Coincidentally, the company is asking California regulators to approve an even larger version of the solar plant, and the Feds are — predictably — urging the state to halt the application until more Feds can conduct more studies.

The Ivanpah Solar Electric Generating System is an amazing engineering achievement, harnessing the sun’s energy on a massive scale. The $2.2 billion plant, just launched this spring, is the world’s largest solar thermal plant. Some 300,000 mirrors reflect solar rays onto three boiler towers, each the height of a 40-story building. The water inside is heated to produce steam, turning turbines that can generate 392 megawatts a year, enough electricity to power 140,000 homes. A federal government that claims to encourage such renewable energy ought to be proud, but instead wants to hit the brakes.

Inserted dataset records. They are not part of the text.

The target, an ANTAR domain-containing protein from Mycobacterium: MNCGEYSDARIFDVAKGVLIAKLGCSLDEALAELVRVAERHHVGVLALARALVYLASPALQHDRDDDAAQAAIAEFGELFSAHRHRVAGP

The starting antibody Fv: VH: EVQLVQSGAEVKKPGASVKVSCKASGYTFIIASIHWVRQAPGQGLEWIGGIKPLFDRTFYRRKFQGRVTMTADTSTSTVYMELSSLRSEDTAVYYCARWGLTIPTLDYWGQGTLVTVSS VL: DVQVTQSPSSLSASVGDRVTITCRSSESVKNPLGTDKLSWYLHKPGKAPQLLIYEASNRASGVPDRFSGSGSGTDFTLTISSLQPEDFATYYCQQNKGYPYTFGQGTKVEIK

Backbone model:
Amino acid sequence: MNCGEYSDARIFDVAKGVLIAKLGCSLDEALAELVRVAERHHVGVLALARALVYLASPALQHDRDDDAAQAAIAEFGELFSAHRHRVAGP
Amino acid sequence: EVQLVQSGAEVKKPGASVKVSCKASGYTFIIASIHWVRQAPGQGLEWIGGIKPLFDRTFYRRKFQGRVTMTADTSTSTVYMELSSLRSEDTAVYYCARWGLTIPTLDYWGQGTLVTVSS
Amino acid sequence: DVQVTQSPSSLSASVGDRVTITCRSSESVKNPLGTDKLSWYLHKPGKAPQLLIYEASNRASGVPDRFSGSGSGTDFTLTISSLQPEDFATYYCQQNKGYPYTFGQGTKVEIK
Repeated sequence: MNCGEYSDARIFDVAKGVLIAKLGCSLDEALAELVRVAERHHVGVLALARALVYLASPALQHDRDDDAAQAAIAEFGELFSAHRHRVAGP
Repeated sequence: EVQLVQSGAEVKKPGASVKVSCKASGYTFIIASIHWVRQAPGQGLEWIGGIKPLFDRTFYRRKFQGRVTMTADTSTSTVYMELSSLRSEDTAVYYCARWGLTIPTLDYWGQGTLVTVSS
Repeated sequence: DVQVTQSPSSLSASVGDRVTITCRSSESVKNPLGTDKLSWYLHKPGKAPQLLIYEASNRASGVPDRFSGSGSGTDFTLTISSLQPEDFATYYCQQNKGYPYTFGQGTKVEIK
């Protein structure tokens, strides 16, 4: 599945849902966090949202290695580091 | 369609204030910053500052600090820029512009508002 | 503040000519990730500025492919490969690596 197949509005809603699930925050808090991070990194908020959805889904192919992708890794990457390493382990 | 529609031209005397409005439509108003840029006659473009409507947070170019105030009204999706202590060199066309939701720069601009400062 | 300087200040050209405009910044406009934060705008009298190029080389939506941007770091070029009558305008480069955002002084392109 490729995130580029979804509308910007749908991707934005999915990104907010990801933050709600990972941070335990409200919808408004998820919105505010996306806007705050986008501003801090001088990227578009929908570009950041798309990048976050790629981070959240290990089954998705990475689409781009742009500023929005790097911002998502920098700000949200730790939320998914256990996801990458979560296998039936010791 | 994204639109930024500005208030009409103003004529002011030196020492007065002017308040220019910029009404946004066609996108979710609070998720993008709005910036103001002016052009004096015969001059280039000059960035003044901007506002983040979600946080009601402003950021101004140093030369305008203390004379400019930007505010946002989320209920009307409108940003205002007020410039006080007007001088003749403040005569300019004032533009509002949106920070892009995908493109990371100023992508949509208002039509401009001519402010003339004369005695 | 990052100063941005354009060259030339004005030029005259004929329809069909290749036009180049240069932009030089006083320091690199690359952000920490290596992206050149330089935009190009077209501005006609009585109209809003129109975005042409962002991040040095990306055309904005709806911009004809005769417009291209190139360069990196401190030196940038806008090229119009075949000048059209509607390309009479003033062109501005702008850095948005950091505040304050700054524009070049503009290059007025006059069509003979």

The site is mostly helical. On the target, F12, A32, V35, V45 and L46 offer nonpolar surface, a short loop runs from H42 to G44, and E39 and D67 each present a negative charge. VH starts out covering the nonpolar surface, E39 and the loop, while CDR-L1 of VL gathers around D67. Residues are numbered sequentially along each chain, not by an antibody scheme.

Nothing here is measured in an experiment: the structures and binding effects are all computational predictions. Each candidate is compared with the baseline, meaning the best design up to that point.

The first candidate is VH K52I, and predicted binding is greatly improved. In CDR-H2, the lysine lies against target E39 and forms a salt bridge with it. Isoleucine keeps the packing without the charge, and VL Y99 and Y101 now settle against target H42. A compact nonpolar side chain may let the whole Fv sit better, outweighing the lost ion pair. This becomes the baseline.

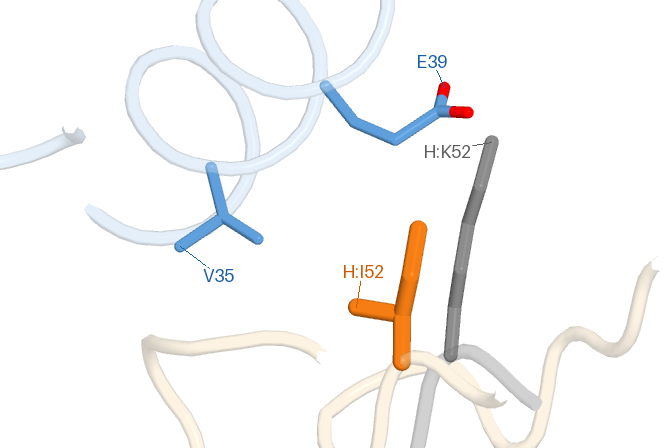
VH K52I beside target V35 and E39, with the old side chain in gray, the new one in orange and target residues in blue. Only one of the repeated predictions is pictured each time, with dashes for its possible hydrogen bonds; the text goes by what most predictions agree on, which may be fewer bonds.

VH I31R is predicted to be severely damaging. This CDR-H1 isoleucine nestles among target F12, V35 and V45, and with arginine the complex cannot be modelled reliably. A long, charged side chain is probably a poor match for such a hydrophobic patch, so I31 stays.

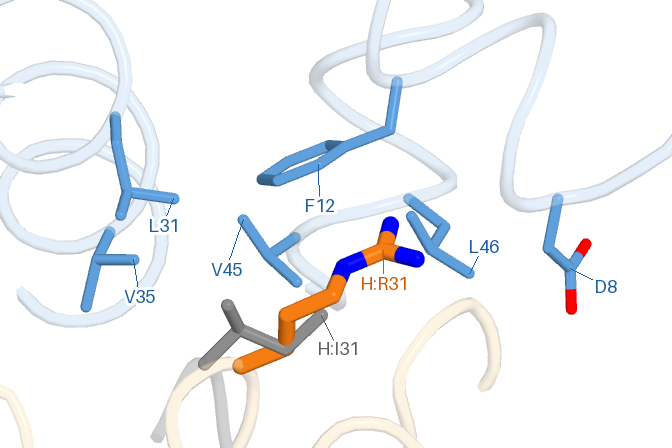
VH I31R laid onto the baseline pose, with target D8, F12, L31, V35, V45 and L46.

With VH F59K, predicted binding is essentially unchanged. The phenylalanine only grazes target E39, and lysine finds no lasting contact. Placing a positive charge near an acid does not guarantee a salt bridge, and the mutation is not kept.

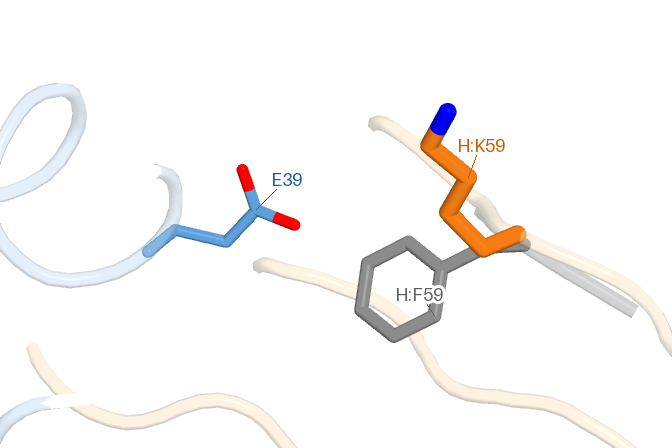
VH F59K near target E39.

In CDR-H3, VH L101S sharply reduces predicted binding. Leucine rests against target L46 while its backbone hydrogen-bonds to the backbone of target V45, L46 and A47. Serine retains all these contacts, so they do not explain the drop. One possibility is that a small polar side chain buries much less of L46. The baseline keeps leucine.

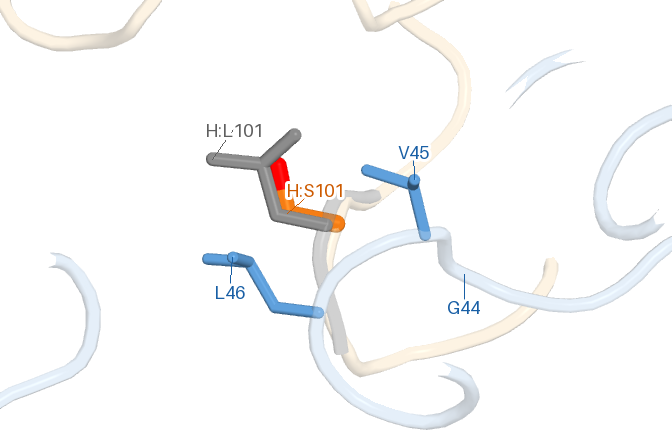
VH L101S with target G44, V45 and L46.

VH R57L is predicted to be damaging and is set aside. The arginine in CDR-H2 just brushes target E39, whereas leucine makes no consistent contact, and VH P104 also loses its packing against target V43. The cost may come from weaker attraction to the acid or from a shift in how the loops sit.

The rash of sensational news stories about fried birds is not surprising — for two reasons:

First, any kid who ever used a magnifying glass to scorch ants could tell them that if you focus the sun’s rays that intently, anything in the path will get burned. We also learn at a very young age that light attracts bugs. Thus, if you fill the desert with intensely focused light it will attract legions of bugs, which will attract legions of birds. Estimates of the number of birds fried while flying through the area range from at least 1,000 to as many as 28,000 a year.

Second, some federal agency can always be counted on to oppose anything — especially any use of any form of energy anywhere at any time. The coal industry is struggling to survive the EPA’s newly proposed greenhouse gas regulations, the effect of which will be to essentially ban coal-fired power plants. The feeding frenzy about “fracking” has spawned political initiatives across the country seeking to ban drilling for oil and gas, and the EPA also wants to federalize that issue. The Obama Interior Department imposed a moratorium on further leasing of oil shale lands (with deposits equal to all the known oil reserves of the world). The fledgling biomass energy industry is still sputtering in the West because the Forest Service does not make enough timber available to create significant energy. Finally, numerous organizations are up in arms about the impact of wind farms on birds, some threatening to sue the Administration for granting waivers to the wind industry.

Combine these two facts and you have the perfect recipe for controversy, so lots of tax money will be spent fighting, and defending, the newly proposed solar expansion. We can look forward to more studies, from the federal agencies themselves and from their friends in the environmental industry. And just in case you think federal agencies are consistent, the Fish and Wildlife Service is in the same Department as the BLM, which owns the land and permitted the Ivanpah plant.

In their defense, the plant’s owners are saying that not all the “streamers” are birds. Some of them, they say, are actually insects. If so, shouldn’t the Feds be shocked at that? Never mind the need for electricity at 140,000 homes — let’s worry about the callousness of a corporation that thinks it’s OK to fry insects like schoolboys with a magnifying glass!